Requirement:
Please count how many lines below contain the word "predictions" and give nothing but that figure.

#### Records provided

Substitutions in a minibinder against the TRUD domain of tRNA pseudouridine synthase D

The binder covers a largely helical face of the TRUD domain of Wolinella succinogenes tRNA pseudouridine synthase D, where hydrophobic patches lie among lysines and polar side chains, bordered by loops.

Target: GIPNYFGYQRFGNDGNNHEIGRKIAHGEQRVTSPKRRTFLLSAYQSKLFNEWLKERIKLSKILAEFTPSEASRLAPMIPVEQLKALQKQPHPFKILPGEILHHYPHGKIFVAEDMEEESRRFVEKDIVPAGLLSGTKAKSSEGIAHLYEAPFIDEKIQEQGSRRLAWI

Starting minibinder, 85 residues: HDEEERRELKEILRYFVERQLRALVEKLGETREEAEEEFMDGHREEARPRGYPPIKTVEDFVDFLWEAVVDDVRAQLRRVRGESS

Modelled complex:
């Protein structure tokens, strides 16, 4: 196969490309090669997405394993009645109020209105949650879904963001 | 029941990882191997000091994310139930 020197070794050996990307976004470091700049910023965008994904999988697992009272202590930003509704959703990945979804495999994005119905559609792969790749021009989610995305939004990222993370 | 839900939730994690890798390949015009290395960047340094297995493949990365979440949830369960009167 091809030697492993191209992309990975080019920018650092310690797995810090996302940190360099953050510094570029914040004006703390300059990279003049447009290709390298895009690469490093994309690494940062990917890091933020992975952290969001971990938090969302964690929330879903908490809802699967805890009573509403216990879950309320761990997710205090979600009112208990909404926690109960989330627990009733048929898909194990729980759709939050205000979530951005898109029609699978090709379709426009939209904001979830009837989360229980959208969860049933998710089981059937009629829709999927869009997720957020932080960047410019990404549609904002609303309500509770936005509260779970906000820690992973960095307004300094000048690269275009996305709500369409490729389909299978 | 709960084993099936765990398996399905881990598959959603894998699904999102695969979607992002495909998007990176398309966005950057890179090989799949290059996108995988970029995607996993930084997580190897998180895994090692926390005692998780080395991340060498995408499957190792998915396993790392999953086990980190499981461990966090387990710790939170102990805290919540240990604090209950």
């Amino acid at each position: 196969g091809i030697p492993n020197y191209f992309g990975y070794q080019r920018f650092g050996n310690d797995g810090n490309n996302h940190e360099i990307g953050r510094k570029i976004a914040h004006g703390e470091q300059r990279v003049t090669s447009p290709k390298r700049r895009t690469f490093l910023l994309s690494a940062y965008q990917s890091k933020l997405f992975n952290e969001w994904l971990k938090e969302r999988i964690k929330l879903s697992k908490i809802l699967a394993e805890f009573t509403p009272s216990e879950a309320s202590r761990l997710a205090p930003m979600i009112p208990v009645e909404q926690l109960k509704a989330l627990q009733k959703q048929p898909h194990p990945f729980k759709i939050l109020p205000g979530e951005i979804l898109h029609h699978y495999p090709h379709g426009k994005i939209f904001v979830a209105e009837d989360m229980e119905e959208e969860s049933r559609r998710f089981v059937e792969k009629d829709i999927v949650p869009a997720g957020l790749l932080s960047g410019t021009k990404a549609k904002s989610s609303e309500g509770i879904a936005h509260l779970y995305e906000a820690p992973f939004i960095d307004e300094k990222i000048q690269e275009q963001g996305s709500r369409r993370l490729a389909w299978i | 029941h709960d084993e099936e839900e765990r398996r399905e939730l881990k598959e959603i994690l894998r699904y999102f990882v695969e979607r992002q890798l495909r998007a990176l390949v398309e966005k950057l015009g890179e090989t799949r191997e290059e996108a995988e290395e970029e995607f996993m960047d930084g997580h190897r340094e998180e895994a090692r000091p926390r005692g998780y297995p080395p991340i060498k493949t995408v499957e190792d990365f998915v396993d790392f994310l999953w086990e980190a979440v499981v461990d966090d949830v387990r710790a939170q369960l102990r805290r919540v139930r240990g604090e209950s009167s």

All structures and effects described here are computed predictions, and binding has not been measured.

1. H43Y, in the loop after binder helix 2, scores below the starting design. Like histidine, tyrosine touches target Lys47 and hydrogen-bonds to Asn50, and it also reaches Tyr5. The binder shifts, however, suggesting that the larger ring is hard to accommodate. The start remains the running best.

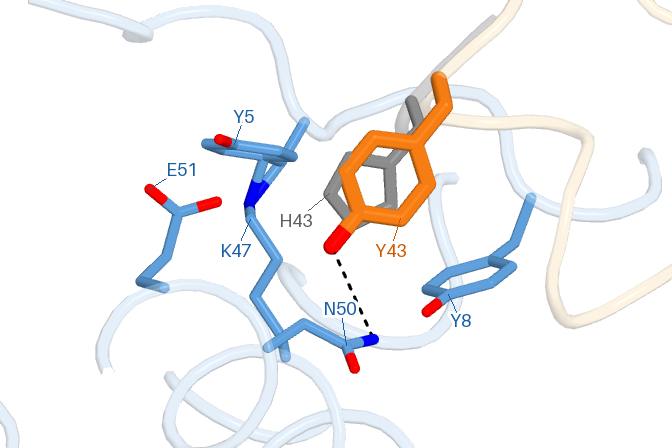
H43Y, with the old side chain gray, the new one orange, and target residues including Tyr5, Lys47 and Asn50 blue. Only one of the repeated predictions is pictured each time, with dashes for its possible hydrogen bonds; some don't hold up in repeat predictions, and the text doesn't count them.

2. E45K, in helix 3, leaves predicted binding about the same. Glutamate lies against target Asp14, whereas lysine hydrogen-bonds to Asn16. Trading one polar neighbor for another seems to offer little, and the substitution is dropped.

########

Task output:
2